BACKGROUND: Fibrinogen and prothrombin have been suggested to become rate limiting in trauma associated coagulopathy. Administration of fibrinogen is now recommended, however, the importance of prothrombin to patient outcome is unknown. METHODS: We have utilized two trauma patient databases (database 1 n = 358 and database 2 n = 331) to investigate the relationship of plasma prothrombin concentration on clinical outcome and coagulation status. Database 1 has been used to assess the relationship of plasma prothrombin to administered packed red blood cells (PRBC), clinical outcome and coagulation biomarkers (Prothrombin Time (PT), ROTEM EXTEM Coagulation Time (CT) and Maximum Clot Firmness (MCF)). ROC analyses have been performed to investigate the ability of admission coagulation biomarkers to predict low prothrombin concentration (database 1), massive transfusion and 24 h mortality (database 1 and 2). The importance of prothrombin was further investigated in vitro by PT and ROTEM assays in the presence of a prothrombin neutralizing monoclonal antibody and following step-wise dilution. RESULTS: Patients who survived the first 24 h had higher admission prothrombin levels compared to those who died (94 vs.67 IU/dL). Patients with lower transfusion requirements within the first 24 h (≤10 units of PRBCs) also had higher admission prothrombin levels compared to patients with massive transfusion demands (>10 units of PRBCs) (95 vs.62 IU/dL). Admission PT, in comparison to admission ROTEM EXTEM CT and MCF, was found to be a better predictor of prothrombin concentration <60 IU/dL (AUC 0.94 in database 1), of massive transfusion (AUC 0.92 and 0.81 in database 1 and 2 respectively) and 24 h mortality (AUC 0.90 and 0.78 in database 1 and 2, respectively). In vitro experiments supported a critical role for prothrombin in coagulation and demonstrated that PT and ROTEM EXTEM CT are sensitive methods to measure low prothrombin concentration. DISCUSSION: Our analyses suggest that prothrombin concentration at admission is predictive of mortality and transfusion and indicates that prothrombin and fibrinogen are rate limiting in coagulopathy. CONCLUSIONS: Admission PT is predictive of low prothrombin concentration and clinical outcome. PT could therefore be used as a surrogate for prothrombin concentration and further evaluation of point-of-care devices for faster PT analysis is warranted.
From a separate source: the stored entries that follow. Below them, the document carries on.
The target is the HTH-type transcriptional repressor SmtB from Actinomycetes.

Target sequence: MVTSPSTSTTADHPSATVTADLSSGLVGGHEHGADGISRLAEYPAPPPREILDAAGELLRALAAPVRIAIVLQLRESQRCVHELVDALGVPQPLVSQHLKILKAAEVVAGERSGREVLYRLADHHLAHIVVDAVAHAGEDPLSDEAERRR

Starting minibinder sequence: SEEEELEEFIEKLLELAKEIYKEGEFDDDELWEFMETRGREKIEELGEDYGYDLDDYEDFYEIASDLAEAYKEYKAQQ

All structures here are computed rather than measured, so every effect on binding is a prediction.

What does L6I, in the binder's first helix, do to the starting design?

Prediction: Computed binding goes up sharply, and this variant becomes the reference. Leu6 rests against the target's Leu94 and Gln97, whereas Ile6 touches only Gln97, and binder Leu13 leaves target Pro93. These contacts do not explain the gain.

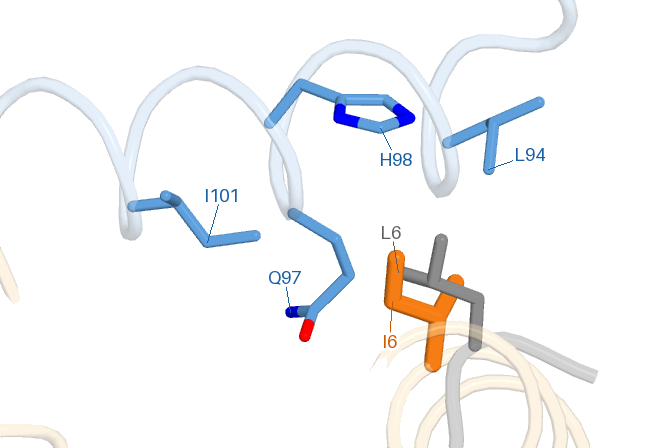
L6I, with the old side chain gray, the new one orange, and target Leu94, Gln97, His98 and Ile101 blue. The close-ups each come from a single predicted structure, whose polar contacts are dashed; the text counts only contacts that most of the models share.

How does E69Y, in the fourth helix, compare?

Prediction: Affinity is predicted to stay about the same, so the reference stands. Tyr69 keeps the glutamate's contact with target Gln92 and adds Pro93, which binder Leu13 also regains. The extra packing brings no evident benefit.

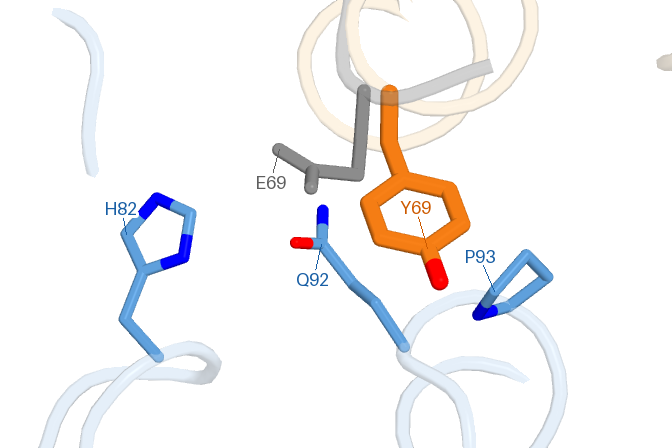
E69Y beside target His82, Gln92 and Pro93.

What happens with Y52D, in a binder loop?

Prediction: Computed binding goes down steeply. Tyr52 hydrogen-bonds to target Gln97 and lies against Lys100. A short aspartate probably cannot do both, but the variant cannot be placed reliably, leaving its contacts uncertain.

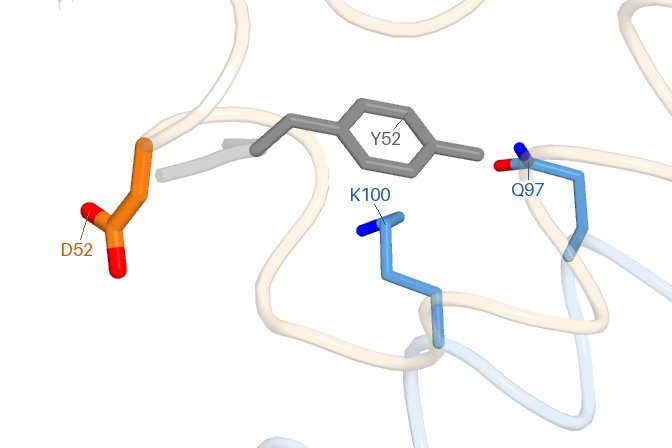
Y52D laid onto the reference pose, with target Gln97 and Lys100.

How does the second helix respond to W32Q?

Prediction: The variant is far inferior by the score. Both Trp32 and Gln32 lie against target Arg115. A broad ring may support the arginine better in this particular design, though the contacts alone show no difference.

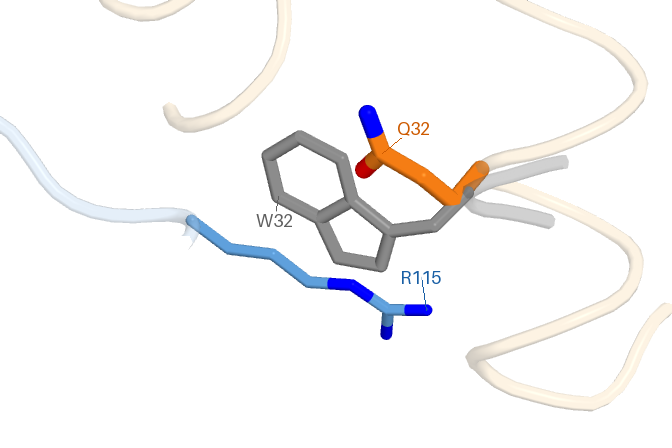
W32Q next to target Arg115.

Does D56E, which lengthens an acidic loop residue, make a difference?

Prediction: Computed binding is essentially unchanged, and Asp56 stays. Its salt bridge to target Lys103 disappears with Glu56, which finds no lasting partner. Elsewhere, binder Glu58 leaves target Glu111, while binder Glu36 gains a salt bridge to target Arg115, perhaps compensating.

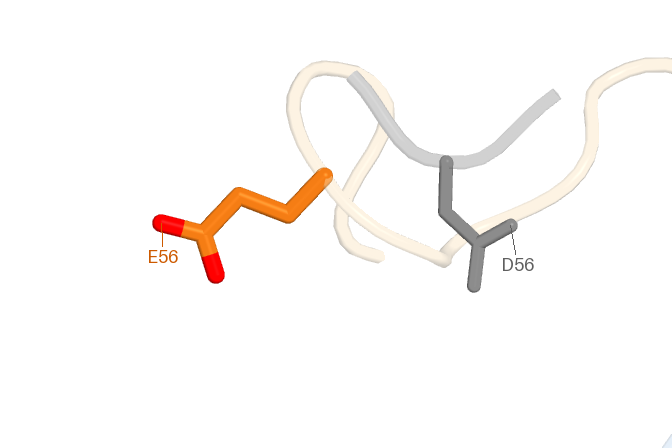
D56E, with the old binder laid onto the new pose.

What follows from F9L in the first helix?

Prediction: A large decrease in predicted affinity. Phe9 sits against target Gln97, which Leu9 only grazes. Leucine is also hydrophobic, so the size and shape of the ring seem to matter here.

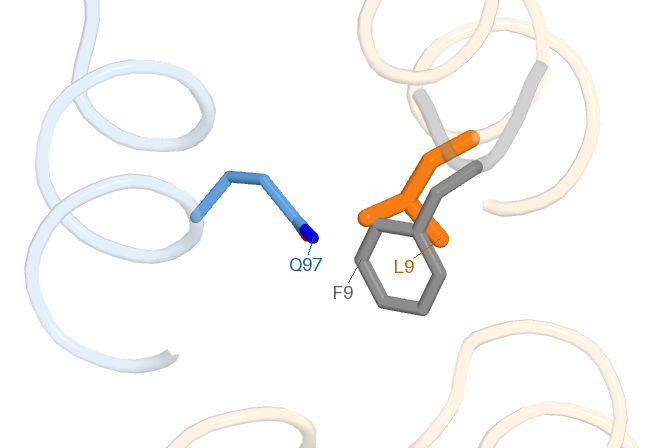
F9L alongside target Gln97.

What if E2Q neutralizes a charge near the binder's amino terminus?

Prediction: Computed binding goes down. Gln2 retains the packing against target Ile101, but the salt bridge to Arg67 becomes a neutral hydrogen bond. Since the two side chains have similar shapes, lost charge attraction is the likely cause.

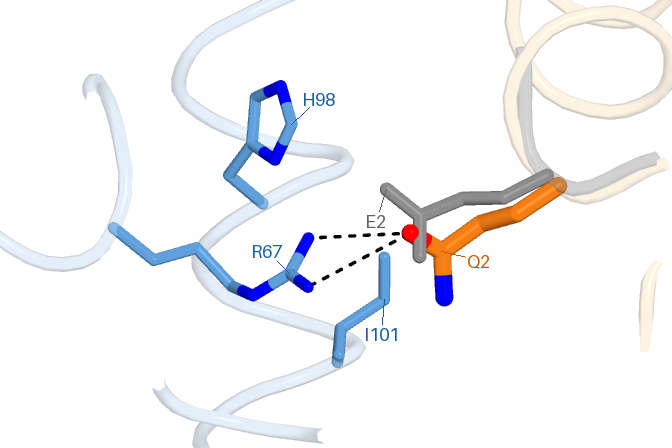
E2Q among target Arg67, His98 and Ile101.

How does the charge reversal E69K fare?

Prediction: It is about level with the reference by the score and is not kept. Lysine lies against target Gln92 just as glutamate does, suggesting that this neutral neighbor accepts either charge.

Recombinant human prothrombin reduced blood loss in a porcine model of dilutional coagulopathy with uncontrolled bleeding.

: Uncontrolled bleeding remains one of the leading causes of trauma-induced death. Treatment recommendations focus on fresh frozen plasma and blood cell transfusions, whereas plasma concentrates or single coagulation factors have been studied in recent years. The effect of recombinant human prothrombin factor II (rhFII, 8 mg/kg), activated recombinant human factor VII (rhFVIIa, 300 µg/kg), plasma-derived human fibrinogen (pdhFib) (200 mg/kg), activated prothrombin complex concentrate (aPCC, 40 IU/kg), a three-factor combination intended as a minimal PCC (8 mg/kg rhFII, 640 µg/kg recombinant human factor X (rhFX), and 12 µg/kg rhFVIIa), and vehicle were investigated in a porcine model of dilutional coagulopathy with uncontrolled bleeding. Survival time and blood loss were determined up to 120 min after induction of liver injury. Rotational thromboelastometry EXTEM coagulation time and maximum clot firmness, prothrombin time, thrombin-antithrombin complex (TAT), thrombin generation (endogenous thrombin potential, ETP) were measured at baseline, after dilution, drug administration, and end of experiment. rhFII, the three-factor combination, and aPCC significantly (P < 0.01) decreased blood loss vs. vehicle and rhFII also vs. fibrinogen (P < 0.05). Survival times increased significantly for rhFII, aPCC, rhFVIIa, and pdhFib vs. vehicle (P < 0.05), and, coagulation time, maximum clot firmness, and prothrombin time improved in all groups. TAT and ETP increased transiently for rhFII and three-factor combination, whereas persistently increased for aPCC. PdhFib and rhFVIIa did not increase TAT and ETP. rhFII decreased blood loss and improved hemostatic markers and survival. In vivo, thrombin generation (TAT) and potential to form thrombin (ETP) were transiently elevated by rhFII. Addition of rhFVIIa and rhFX to rhFII did not further improve hemostatic efficacy.